Extracted data: Begin

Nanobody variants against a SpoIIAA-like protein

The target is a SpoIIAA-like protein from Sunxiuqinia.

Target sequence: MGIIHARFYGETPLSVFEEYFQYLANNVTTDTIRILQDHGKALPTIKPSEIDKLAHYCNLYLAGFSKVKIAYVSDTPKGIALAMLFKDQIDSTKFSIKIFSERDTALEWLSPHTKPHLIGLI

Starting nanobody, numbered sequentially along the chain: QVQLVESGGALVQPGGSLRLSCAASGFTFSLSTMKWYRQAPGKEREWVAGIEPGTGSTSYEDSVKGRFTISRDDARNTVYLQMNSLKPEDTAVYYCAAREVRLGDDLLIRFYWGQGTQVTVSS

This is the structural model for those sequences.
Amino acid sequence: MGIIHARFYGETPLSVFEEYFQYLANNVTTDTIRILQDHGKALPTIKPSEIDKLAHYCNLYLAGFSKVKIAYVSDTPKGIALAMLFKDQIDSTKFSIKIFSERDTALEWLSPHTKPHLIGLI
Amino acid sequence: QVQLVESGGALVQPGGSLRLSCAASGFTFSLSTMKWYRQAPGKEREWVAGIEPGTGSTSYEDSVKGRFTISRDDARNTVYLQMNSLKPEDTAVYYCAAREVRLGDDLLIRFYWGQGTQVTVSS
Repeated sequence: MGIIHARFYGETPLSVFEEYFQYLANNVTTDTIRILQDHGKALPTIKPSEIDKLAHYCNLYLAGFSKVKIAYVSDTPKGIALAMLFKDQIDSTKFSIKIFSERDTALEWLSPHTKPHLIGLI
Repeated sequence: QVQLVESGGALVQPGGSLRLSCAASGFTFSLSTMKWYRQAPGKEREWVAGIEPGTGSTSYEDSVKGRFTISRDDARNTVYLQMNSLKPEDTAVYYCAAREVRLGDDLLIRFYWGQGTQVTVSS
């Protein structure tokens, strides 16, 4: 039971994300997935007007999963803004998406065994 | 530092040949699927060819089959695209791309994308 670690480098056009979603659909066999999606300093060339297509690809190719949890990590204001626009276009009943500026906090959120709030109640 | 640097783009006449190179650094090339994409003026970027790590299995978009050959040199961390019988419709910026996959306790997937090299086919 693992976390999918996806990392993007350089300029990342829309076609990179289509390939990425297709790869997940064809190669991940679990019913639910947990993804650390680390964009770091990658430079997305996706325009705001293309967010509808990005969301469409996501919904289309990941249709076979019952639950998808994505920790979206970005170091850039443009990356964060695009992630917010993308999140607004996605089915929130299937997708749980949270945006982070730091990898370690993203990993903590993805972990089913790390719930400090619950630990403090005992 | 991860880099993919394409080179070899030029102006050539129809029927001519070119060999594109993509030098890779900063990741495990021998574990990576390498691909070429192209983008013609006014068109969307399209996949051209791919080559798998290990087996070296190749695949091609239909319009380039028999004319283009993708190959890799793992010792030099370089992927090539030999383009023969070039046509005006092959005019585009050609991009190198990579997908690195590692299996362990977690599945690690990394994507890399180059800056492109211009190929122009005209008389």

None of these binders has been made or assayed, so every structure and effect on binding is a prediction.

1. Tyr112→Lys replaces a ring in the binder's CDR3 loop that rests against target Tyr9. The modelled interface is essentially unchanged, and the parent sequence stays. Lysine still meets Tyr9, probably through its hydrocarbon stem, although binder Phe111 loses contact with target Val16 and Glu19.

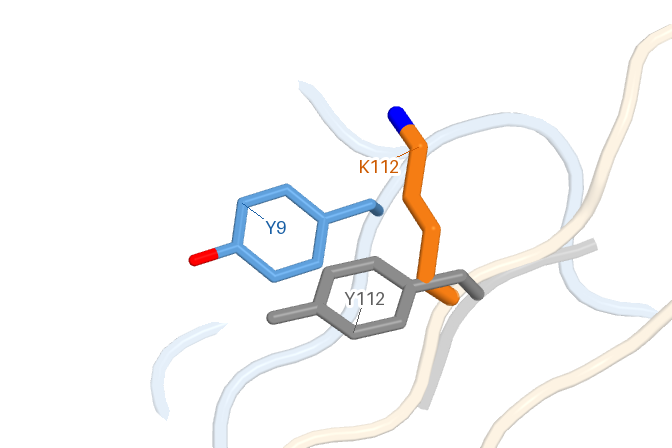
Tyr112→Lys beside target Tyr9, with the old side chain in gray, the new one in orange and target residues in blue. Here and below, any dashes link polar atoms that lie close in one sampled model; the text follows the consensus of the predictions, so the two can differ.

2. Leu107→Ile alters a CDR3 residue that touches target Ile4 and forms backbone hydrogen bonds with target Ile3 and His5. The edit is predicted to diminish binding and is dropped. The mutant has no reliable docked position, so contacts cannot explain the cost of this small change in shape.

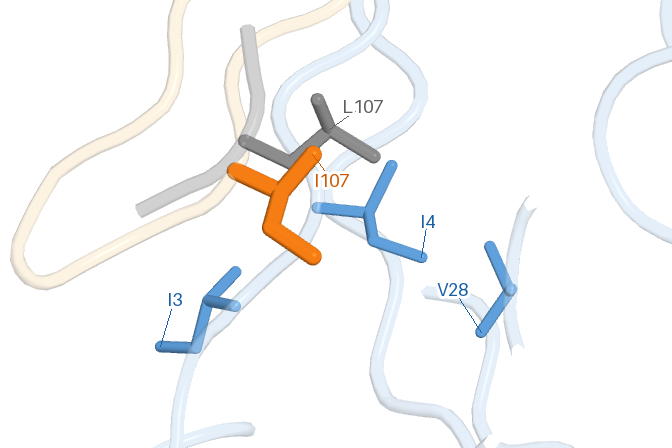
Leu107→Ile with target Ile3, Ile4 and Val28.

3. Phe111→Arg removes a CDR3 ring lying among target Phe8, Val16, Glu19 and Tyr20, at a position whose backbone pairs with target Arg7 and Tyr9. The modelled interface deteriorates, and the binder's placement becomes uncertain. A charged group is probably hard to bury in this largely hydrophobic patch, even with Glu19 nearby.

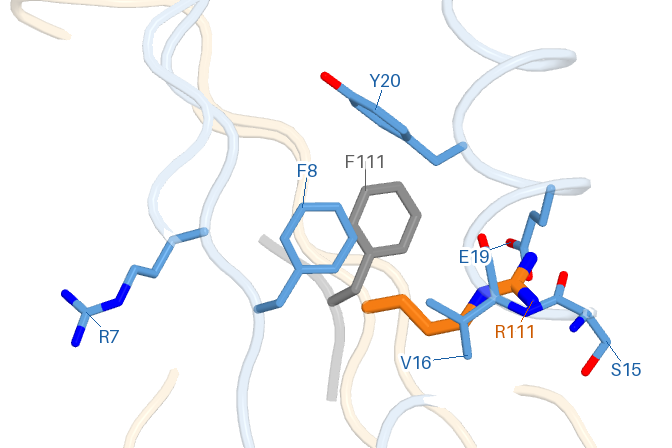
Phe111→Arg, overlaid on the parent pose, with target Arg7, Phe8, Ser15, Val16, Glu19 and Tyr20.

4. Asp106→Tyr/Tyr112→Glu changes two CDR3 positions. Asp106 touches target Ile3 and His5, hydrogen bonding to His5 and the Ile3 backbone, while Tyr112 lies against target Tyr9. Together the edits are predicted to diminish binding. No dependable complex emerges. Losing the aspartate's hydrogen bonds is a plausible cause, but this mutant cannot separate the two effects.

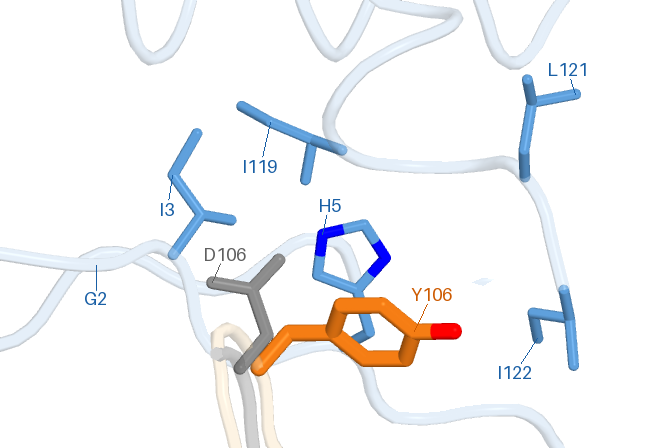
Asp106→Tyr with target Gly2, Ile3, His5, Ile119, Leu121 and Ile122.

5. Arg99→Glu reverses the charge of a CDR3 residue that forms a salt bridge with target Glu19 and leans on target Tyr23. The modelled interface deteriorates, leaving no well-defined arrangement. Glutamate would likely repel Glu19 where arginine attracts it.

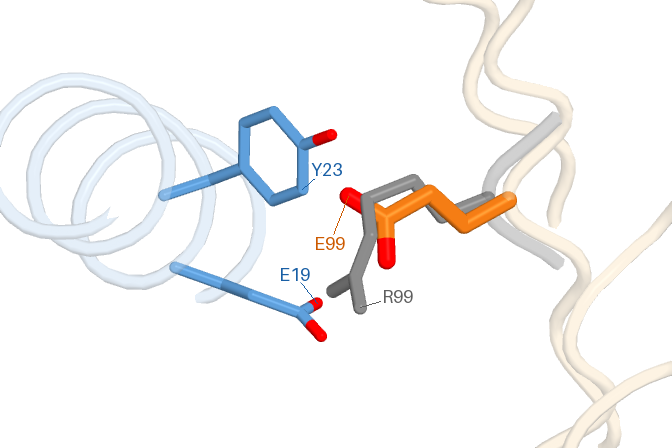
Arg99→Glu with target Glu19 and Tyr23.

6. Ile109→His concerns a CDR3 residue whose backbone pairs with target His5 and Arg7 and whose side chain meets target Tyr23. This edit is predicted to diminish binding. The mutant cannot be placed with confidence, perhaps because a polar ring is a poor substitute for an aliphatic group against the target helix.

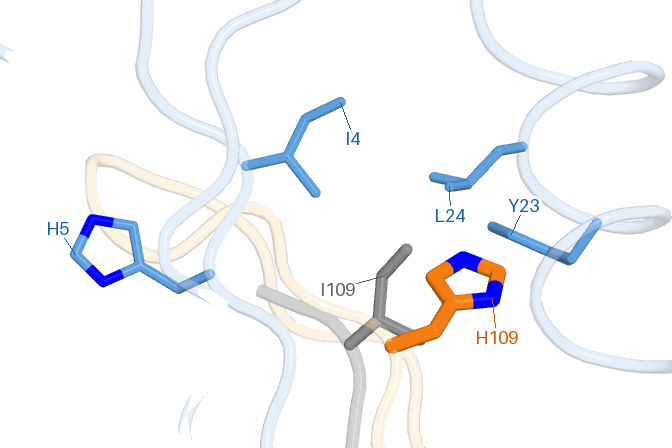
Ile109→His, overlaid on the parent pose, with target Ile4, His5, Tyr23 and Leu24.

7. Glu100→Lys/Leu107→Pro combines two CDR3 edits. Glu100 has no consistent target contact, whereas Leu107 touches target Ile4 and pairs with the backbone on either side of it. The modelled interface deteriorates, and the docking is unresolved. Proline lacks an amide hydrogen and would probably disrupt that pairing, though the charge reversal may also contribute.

Extracted data: End

_Task directions_. What you return must match the lines above from the one with "3. Phe111→Arg removes" through the one with "Arg99→Glu with target Glu19 and Tyr23." exactly, with both ends included and the pictures excluded.

_Your solution_.
3. Phe111→Arg removes a CDR3 ring lying among target Phe8, Val16, Glu19 and Tyr20, at a position whose backbone pairs with target Arg7 and Tyr9. The modelled interface deteriorates, and the binder's placement becomes uncertain. A charged group is probably hard to bury in this largely hydrophobic patch, even with Glu19 nearby.

Phe111→Arg, overlaid on the parent pose, with target Arg7, Phe8, Ser15, Val16, Glu19 and Tyr20.

4. Asp106→Tyr/Tyr112→Glu changes two CDR3 positions. Asp106 touches target Ile3 and His5, hydrogen bonding to His5 and the Ile3 backbone, while Tyr112 lies against target Tyr9. Together the edits are predicted to diminish binding. No dependable complex emerges. Losing the aspartate's hydrogen bonds is a plausible cause, but this mutant cannot separate the two effects.

Asp106→Tyr with target Gly2, Ile3, His5, Ile119, Leu121 and Ile122.

5. Arg99→Glu reverses the charge of a CDR3 residue that forms a salt bridge with target Glu19 and leans on target Tyr23. The modelled interface deteriorates, leaving no well-defined arrangement. Glutamate would likely repel Glu19 where arginine attracts it.

Arg99→Glu with target Glu19 and Tyr23.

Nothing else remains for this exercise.